Болезнь, близость смерти, несомненно, также разрыв с Эльзой и неспособность снова завоевать ее (хотя в этом он не хотел признаваться) привели к тому, что он взглянул на свою страну, свою работу, занятия литературой, свое прошлое с невыразимым разочарованием. Не сделано ничего, чем можно было бы гордиться. Его работа в министерстве, совершенно бесполезная, была просто одним из способов грабить казну. Его литературная продукция составляла две малюсенькие книжечки рассказов, о которых он стеснялся даже упоминать. Начинал он писать с увлечением, со страстью; однако теперь ясно видел, что результаты ничтожны; ему не удалось достигнуть того, к чему он стремился, и он почти утратил желание повторять свои попытки. Особенно угнетало его ежедневное общение с глубоко развращенной средой. В этом смысле пример Гильермо Линареса — историка, перед которым он преклонялся несколько лет назад, молодого учителя, с которым в университетские годы чувствовал себя связанным общностью интересов, — показал ему скудость всех его тщеславных притязаний. Он словно увидел себя в кривом зеркале.

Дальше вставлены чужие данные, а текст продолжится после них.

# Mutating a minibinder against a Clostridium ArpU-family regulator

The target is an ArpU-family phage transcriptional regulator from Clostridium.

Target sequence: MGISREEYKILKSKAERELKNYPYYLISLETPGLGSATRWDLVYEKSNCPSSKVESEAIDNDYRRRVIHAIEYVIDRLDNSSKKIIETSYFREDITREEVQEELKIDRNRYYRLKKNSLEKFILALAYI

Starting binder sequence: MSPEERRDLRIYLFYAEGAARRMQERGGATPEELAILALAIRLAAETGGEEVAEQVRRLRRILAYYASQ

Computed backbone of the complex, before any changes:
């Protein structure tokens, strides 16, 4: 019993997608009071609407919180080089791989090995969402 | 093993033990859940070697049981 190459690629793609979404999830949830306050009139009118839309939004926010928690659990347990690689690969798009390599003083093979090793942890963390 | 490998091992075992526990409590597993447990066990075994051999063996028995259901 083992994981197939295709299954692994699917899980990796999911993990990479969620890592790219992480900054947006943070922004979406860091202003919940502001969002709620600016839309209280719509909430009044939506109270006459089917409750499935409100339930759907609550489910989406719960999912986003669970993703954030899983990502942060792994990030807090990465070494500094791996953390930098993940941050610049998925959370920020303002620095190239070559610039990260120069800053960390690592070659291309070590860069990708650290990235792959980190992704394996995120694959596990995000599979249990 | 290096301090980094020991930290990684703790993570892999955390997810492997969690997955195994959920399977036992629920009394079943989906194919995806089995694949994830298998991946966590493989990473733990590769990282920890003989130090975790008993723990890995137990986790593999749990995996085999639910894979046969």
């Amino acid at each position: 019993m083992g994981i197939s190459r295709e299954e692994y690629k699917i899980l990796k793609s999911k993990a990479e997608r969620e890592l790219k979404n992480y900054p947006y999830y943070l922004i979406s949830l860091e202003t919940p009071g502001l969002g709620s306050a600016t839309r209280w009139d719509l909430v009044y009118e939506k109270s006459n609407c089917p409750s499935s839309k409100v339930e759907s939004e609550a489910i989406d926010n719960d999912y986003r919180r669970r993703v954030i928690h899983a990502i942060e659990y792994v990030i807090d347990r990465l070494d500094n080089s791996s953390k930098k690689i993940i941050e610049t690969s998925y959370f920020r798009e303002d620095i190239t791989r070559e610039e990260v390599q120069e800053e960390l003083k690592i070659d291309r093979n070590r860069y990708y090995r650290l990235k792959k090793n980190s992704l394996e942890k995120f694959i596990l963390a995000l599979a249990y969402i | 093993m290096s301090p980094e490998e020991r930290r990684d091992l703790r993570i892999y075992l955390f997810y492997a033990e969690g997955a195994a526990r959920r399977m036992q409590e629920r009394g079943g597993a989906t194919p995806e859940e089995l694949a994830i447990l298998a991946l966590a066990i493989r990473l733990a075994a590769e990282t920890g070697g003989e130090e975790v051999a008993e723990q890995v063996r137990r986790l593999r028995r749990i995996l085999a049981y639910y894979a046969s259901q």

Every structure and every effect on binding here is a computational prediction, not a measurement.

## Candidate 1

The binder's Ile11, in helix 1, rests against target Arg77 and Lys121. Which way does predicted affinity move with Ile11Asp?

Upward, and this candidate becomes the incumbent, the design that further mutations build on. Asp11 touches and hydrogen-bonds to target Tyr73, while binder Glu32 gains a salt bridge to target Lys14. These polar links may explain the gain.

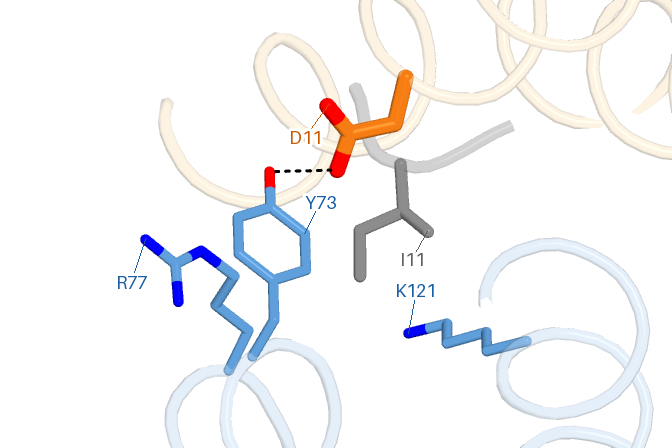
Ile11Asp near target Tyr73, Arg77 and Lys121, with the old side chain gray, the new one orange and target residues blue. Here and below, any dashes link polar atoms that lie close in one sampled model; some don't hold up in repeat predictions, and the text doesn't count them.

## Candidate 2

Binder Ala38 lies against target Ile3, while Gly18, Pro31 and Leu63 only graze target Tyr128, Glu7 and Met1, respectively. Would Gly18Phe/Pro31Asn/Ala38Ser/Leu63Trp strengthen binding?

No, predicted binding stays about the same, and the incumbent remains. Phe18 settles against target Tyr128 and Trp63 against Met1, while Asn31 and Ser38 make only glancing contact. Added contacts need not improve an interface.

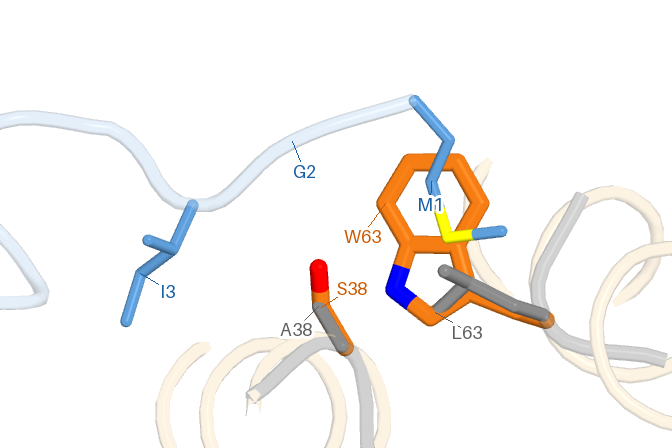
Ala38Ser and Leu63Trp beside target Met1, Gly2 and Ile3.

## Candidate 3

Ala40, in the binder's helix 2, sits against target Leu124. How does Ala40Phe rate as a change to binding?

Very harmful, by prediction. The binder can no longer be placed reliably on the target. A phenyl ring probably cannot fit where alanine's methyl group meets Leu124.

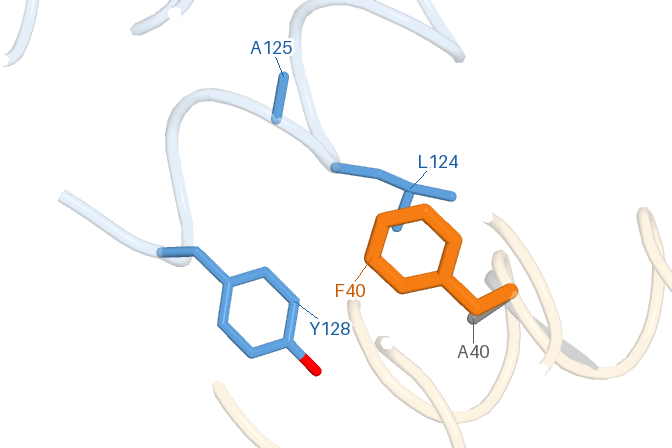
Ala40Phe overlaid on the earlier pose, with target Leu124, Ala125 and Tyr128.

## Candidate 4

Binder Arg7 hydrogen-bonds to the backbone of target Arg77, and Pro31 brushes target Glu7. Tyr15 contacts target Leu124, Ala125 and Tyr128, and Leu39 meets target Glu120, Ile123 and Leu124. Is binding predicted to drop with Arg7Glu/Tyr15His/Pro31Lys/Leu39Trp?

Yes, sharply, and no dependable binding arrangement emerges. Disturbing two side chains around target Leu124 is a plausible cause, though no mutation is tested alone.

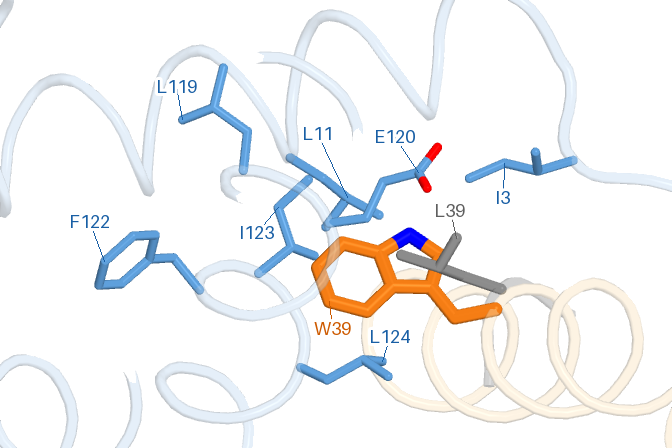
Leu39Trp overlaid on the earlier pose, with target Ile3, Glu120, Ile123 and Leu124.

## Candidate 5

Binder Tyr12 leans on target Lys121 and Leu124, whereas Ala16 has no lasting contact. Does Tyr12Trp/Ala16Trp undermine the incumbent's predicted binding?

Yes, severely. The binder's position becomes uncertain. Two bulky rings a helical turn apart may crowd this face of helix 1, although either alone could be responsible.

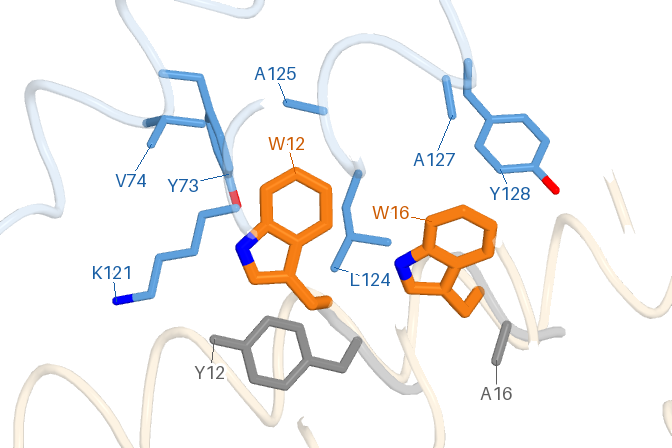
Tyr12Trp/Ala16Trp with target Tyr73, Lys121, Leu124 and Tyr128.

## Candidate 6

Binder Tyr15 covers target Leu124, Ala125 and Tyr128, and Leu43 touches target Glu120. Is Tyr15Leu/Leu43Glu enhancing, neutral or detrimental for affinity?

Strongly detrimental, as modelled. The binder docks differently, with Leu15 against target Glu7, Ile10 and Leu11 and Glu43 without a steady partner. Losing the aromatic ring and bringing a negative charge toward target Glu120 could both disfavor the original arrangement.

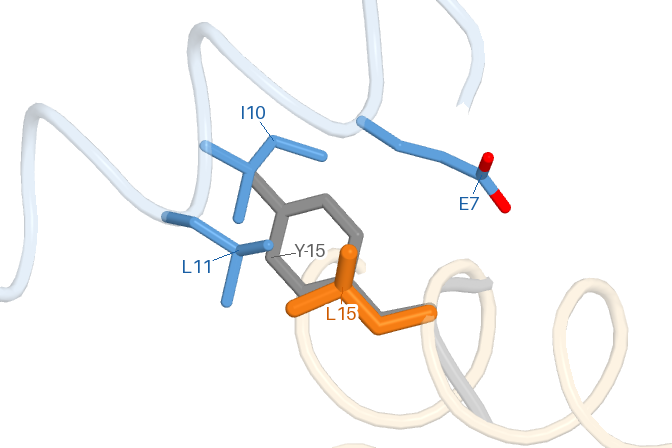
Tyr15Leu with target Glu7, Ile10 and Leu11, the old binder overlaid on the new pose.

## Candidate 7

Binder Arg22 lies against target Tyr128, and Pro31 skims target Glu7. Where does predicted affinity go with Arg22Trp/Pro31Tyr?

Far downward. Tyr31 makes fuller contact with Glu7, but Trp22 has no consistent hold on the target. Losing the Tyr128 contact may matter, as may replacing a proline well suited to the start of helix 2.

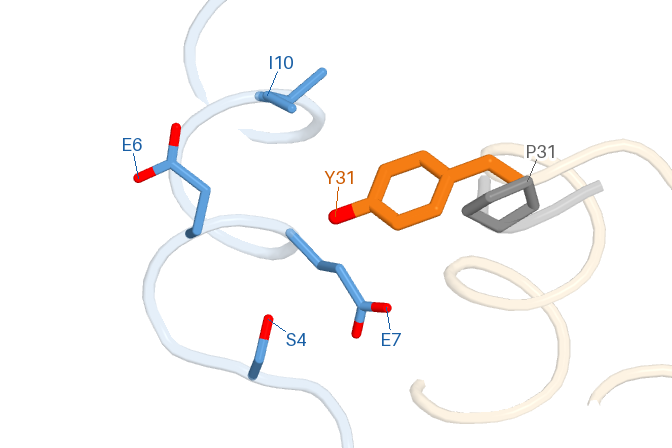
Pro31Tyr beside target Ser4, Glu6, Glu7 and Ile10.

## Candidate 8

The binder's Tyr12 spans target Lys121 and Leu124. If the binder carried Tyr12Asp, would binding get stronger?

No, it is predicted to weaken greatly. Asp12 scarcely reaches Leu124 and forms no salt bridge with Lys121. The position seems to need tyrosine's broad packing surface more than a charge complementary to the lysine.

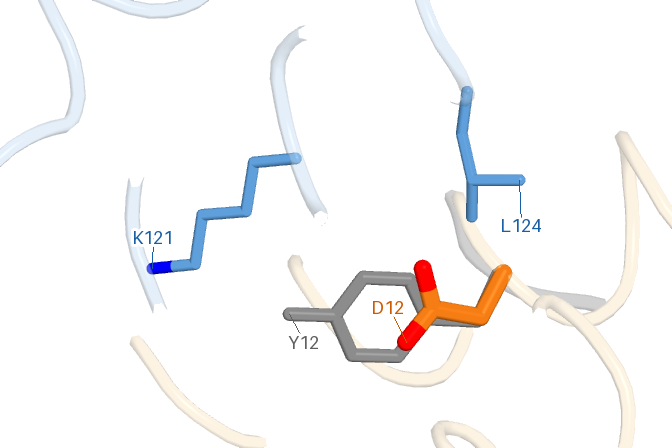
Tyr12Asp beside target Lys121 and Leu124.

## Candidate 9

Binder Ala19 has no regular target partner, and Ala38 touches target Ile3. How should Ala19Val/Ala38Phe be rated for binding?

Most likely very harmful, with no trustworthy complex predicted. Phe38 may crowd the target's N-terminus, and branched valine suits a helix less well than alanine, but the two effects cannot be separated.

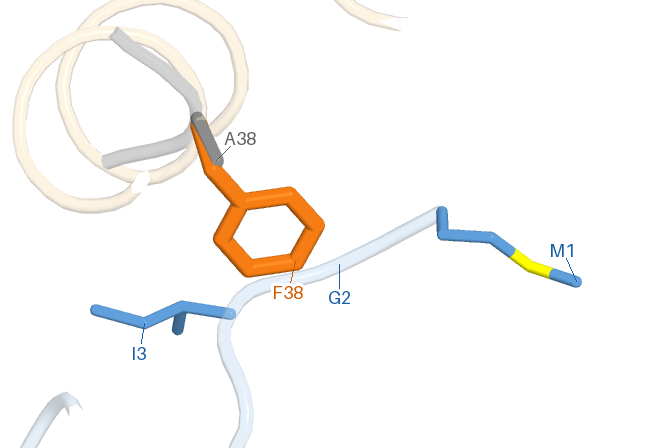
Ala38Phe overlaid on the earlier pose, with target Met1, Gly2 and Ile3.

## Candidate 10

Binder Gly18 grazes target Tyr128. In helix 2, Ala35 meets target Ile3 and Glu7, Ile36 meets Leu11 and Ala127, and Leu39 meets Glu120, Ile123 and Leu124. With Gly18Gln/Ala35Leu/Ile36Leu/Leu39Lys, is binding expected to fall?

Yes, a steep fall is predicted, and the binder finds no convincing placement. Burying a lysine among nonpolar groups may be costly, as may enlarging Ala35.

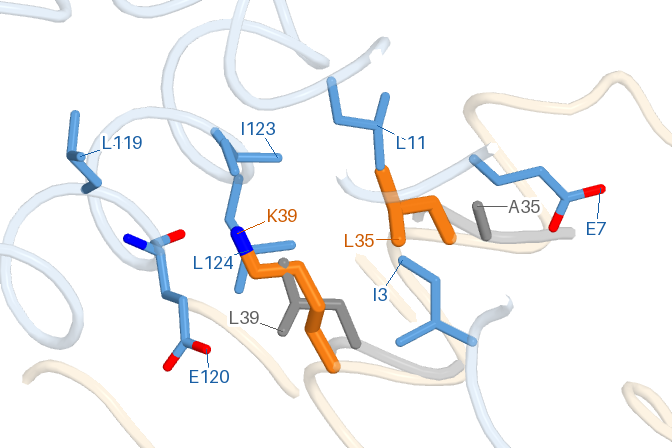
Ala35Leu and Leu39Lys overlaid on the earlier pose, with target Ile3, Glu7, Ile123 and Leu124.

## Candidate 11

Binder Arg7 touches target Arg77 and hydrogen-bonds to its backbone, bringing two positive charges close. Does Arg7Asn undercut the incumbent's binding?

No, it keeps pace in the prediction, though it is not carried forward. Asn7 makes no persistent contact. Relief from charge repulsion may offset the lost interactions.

Он перестал уважать Линареса, как многих, как многое, после второго своего пребывания в больнице; теперь он убедился, что друга его ничуть не интересовали идеи, двигало им только стремление устроиться. Линарес, повторял он с презрением, наиболее очевидный пример растления интеллигенции, порожденного личным честолюбием. И для него самого все могло превратиться в разменную монету. Он больше не думал ни о создании значительного очерка, ни даже о литературном авторитете, а только о статейках, непосредственно воздействующих на публику и способных тотчас принести ему успех. Каждая его похвала или хула должна была вызывать немедленный эффект. Его обуял страх превратиться в Линареса. Пав духом, он вообще перестал писать, ожидал Годо, как не раз упрекала его Эльза, хотя, возможно, дело было даже не в этом, а в обыкновенной лени или, если уж говорить начистоту, в отсутствии таланта.